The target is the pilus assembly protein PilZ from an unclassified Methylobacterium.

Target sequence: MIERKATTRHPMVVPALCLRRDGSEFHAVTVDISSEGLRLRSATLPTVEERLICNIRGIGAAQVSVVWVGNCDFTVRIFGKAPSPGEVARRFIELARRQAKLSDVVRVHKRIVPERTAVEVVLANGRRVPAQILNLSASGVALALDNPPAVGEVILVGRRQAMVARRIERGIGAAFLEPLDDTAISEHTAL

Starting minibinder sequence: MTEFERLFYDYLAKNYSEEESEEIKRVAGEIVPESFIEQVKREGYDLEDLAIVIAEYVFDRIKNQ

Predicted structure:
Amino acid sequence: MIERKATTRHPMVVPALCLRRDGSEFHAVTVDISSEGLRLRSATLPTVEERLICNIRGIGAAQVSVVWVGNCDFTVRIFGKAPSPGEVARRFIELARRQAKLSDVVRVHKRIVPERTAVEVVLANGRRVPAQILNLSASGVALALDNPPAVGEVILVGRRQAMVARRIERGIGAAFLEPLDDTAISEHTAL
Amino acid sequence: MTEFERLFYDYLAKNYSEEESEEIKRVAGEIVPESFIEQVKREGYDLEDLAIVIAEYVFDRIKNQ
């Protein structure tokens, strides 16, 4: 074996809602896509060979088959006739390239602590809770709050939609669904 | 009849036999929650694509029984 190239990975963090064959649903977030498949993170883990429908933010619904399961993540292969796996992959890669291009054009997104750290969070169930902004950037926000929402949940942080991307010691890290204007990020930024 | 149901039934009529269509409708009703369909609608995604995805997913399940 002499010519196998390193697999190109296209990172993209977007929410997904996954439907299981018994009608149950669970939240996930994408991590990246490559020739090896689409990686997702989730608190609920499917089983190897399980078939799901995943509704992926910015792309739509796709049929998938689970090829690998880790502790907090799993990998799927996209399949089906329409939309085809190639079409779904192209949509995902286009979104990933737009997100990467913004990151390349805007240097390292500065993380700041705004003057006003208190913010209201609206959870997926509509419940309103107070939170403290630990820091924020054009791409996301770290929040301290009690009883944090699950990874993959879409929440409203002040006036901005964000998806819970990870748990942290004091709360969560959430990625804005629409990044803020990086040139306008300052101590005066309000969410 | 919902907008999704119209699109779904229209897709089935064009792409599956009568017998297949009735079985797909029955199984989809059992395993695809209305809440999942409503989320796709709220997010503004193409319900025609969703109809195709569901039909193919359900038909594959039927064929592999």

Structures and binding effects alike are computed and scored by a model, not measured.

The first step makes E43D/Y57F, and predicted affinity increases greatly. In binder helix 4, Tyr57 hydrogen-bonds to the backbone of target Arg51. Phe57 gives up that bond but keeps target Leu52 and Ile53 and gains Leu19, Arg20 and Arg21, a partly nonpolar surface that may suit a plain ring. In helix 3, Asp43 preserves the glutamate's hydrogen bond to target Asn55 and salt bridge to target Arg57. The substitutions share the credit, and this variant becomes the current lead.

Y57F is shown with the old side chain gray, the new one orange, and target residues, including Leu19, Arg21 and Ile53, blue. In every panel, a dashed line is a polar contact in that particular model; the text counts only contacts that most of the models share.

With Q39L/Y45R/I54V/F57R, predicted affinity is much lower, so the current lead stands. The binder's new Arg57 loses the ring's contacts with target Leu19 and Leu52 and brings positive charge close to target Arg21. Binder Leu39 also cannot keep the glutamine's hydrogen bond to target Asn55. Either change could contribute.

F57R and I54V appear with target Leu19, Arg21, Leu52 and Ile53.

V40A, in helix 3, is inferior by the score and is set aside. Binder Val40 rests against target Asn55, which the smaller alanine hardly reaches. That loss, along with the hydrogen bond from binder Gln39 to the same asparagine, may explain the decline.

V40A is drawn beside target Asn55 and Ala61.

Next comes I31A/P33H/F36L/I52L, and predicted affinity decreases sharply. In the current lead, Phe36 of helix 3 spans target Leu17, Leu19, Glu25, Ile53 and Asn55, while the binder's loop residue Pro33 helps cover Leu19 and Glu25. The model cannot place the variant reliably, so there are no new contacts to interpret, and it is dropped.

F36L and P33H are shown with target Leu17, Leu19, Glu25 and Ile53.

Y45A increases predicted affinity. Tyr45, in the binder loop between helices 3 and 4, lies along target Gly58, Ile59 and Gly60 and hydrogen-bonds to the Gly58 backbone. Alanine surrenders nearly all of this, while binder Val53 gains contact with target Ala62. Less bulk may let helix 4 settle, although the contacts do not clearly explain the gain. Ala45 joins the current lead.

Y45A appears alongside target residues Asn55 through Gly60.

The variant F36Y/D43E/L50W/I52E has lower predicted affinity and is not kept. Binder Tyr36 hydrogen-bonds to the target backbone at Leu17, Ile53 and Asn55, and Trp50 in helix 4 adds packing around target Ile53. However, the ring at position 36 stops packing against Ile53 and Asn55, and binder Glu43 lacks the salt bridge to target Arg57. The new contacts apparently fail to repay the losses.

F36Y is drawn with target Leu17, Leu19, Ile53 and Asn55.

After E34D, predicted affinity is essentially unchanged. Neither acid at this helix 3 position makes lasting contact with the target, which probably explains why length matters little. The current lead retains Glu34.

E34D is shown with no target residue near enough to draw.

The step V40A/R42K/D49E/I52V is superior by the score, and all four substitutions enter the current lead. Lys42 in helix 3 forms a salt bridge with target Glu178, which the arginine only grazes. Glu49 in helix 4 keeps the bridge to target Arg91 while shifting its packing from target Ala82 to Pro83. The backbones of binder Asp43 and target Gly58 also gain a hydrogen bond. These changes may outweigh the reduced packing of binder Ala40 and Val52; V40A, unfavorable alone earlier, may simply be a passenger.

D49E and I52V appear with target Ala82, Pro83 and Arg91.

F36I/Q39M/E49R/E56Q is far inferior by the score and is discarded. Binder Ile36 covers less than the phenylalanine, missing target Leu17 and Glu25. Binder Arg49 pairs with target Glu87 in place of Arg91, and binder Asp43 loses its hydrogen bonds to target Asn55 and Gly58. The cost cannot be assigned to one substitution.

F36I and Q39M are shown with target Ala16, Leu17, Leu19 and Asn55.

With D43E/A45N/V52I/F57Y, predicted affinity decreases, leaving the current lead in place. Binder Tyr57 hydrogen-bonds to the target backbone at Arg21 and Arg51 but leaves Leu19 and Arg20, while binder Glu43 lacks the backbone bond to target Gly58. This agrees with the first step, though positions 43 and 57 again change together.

[WHAT YOU NEED TO DO]
Word for word, restate all of the records.

[ANSWER FOR THE TASK]
The target is the pilus assembly protein PilZ from an unclassified Methylobacterium.

Target sequence: MIERKATTRHPMVVPALCLRRDGSEFHAVTVDISSEGLRLRSATLPTVEERLICNIRGIGAAQVSVVWVGNCDFTVRIFGKAPSPGEVARRFIELARRQAKLSDVVRVHKRIVPERTAVEVVLANGRRVPAQILNLSASGVALALDNPPAVGEVILVGRRQAMVARRIERGIGAAFLEPLDDTAISEHTAL

Starting minibinder sequence: MTEFERLFYDYLAKNYSEEESEEIKRVAGEIVPESFIEQVKREGYDLEDLAIVIAEYVFDRIKNQ

Predicted structure:
Amino acid sequence: MIERKATTRHPMVVPALCLRRDGSEFHAVTVDISSEGLRLRSATLPTVEERLICNIRGIGAAQVSVVWVGNCDFTVRIFGKAPSPGEVARRFIELARRQAKLSDVVRVHKRIVPERTAVEVVLANGRRVPAQILNLSASGVALALDNPPAVGEVILVGRRQAMVARRIERGIGAAFLEPLDDTAISEHTAL
Amino acid sequence: MTEFERLFYDYLAKNYSEEESEEIKRVAGEIVPESFIEQVKREGYDLEDLAIVIAEYVFDRIKNQ
């Protein structure tokens, strides 16, 4: 074996809602896509060979088959006739390239602590809770709050939609669904 | 009849036999929650694509029984 190239990975963090064959649903977030498949993170883990429908933010619904399961993540292969796996992959890669291009054009997104750290969070169930902004950037926000929402949940942080991307010691890290204007990020930024 | 149901039934009529269509409708009703369909609608995604995805997913399940 002499010519196998390193697999190109296209990172993209977007929410997904996954439907299981018994009608149950669970939240996930994408991590990246490559020739090896689409990686997702989730608190609920499917089983190897399980078939799901995943509704992926910015792309739509796709049929998938689970090829690998880790502790907090799993990998799927996209399949089906329409939309085809190639079409779904192209949509995902286009979104990933737009997100990467913004990151390349805007240097390292500065993380700041705004003057006003208190913010209201609206959870997926509509419940309103107070939170403290630990820091924020054009791409996301770290929040301290009690009883944090699950990874993959879409929440409203002040006036901005964000998806819970990870748990942290004091709360969560959430990625804005629409990044803020990086040139306008300052101590005066309000969410 | 919902907008999704119209699109779904229209897709089935064009792409599956009568017998297949009735079985797909029955199984989809059992395993695809209305809440999942409503989320796709709220997010503004193409319900025609969703109809195709569901039909193919359900038909594959039927064929592999």

Structures and binding effects alike are computed and scored by a model, not measured.

The first step makes E43D/Y57F, and predicted affinity increases greatly. In binder helix 4, Tyr57 hydrogen-bonds to the backbone of target Arg51. Phe57 gives up that bond but keeps target Leu52 and Ile53 and gains Leu19, Arg20 and Arg21, a partly nonpolar surface that may suit a plain ring. In helix 3, Asp43 preserves the glutamate's hydrogen bond to target Asn55 and salt bridge to target Arg57. The substitutions share the credit, and this variant becomes the current lead.

Y57F is shown with the old side chain gray, the new one orange, and target residues, including Leu19, Arg21 and Ile53, blue. In every panel, a dashed line is a polar contact in that particular model; the text counts only contacts that most of the models share.

With Q39L/Y45R/I54V/F57R, predicted affinity is much lower, so the current lead stands. The binder's new Arg57 loses the ring's contacts with target Leu19 and Leu52 and brings positive charge close to target Arg21. Binder Leu39 also cannot keep the glutamine's hydrogen bond to target Asn55. Either change could contribute.

F57R and I54V appear with target Leu19, Arg21, Leu52 and Ile53.

V40A, in helix 3, is inferior by the score and is set aside. Binder Val40 rests against target Asn55, which the smaller alanine hardly reaches. That loss, along with the hydrogen bond from binder Gln39 to the same asparagine, may explain the decline.

V40A is drawn beside target Asn55 and Ala61.

Next comes I31A/P33H/F36L/I52L, and predicted affinity decreases sharply. In the current lead, Phe36 of helix 3 spans target Leu17, Leu19, Glu25, Ile53 and Asn55, while the binder's loop residue Pro33 helps cover Leu19 and Glu25. The model cannot place the variant reliably, so there are no new contacts to interpret, and it is dropped.

F36L and P33H are shown with target Leu17, Leu19, Glu25 and Ile53.

Y45A increases predicted affinity. Tyr45, in the binder loop between helices 3 and 4, lies along target Gly58, Ile59 and Gly60 and hydrogen-bonds to the Gly58 backbone. Alanine surrenders nearly all of this, while binder Val53 gains contact with target Ala62. Less bulk may let helix 4 settle, although the contacts do not clearly explain the gain. Ala45 joins the current lead.

Y45A appears alongside target residues Asn55 through Gly60.

The variant F36Y/D43E/L50W/I52E has lower predicted affinity and is not kept. Binder Tyr36 hydrogen-bonds to the target backbone at Leu17, Ile53 and Asn55, and Trp50 in helix 4 adds packing around target Ile53. However, the ring at position 36 stops packing against Ile53 and Asn55, and binder Glu43 lacks the salt bridge to target Arg57. The new contacts apparently fail to repay the losses.

F36Y is drawn with target Leu17, Leu19, Ile53 and Asn55.

After E34D, predicted affinity is essentially unchanged. Neither acid at this helix 3 position makes lasting contact with the target, which probably explains why length matters little. The current lead retains Glu34.

E34D is shown with no target residue near enough to draw.

The step V40A/R42K/D49E/I52V is superior by the score, and all four substitutions enter the current lead. Lys42 in helix 3 forms a salt bridge with target Glu178, which the arginine only grazes. Glu49 in helix 4 keeps the bridge to target Arg91 while shifting its packing from target Ala82 to Pro83. The backbones of binder Asp43 and target Gly58 also gain a hydrogen bond. These changes may outweigh the reduced packing of binder Ala40 and Val52; V40A, unfavorable alone earlier, may simply be a passenger.

D49E and I52V appear with target Ala82, Pro83 and Arg91.

F36I/Q39M/E49R/E56Q is far inferior by the score and is discarded. Binder Ile36 covers less than the phenylalanine, missing target Leu17 and Glu25. Binder Arg49 pairs with target Glu87 in place of Arg91, and binder Asp43 loses its hydrogen bonds to target Asn55 and Gly58. The cost cannot be assigned to one substitution.

F36I and Q39M are shown with target Ala16, Leu17, Leu19 and Asn55.

With D43E/A45N/V52I/F57Y, predicted affinity decreases, leaving the current lead in place. Binder Tyr57 hydrogen-bonds to the target backbone at Arg21 and Arg51 but leaves Leu19 and Arg20, while binder Glu43 lacks the backbone bond to target Gly58. This agrees with the first step, though positions 43 and 57 again change together.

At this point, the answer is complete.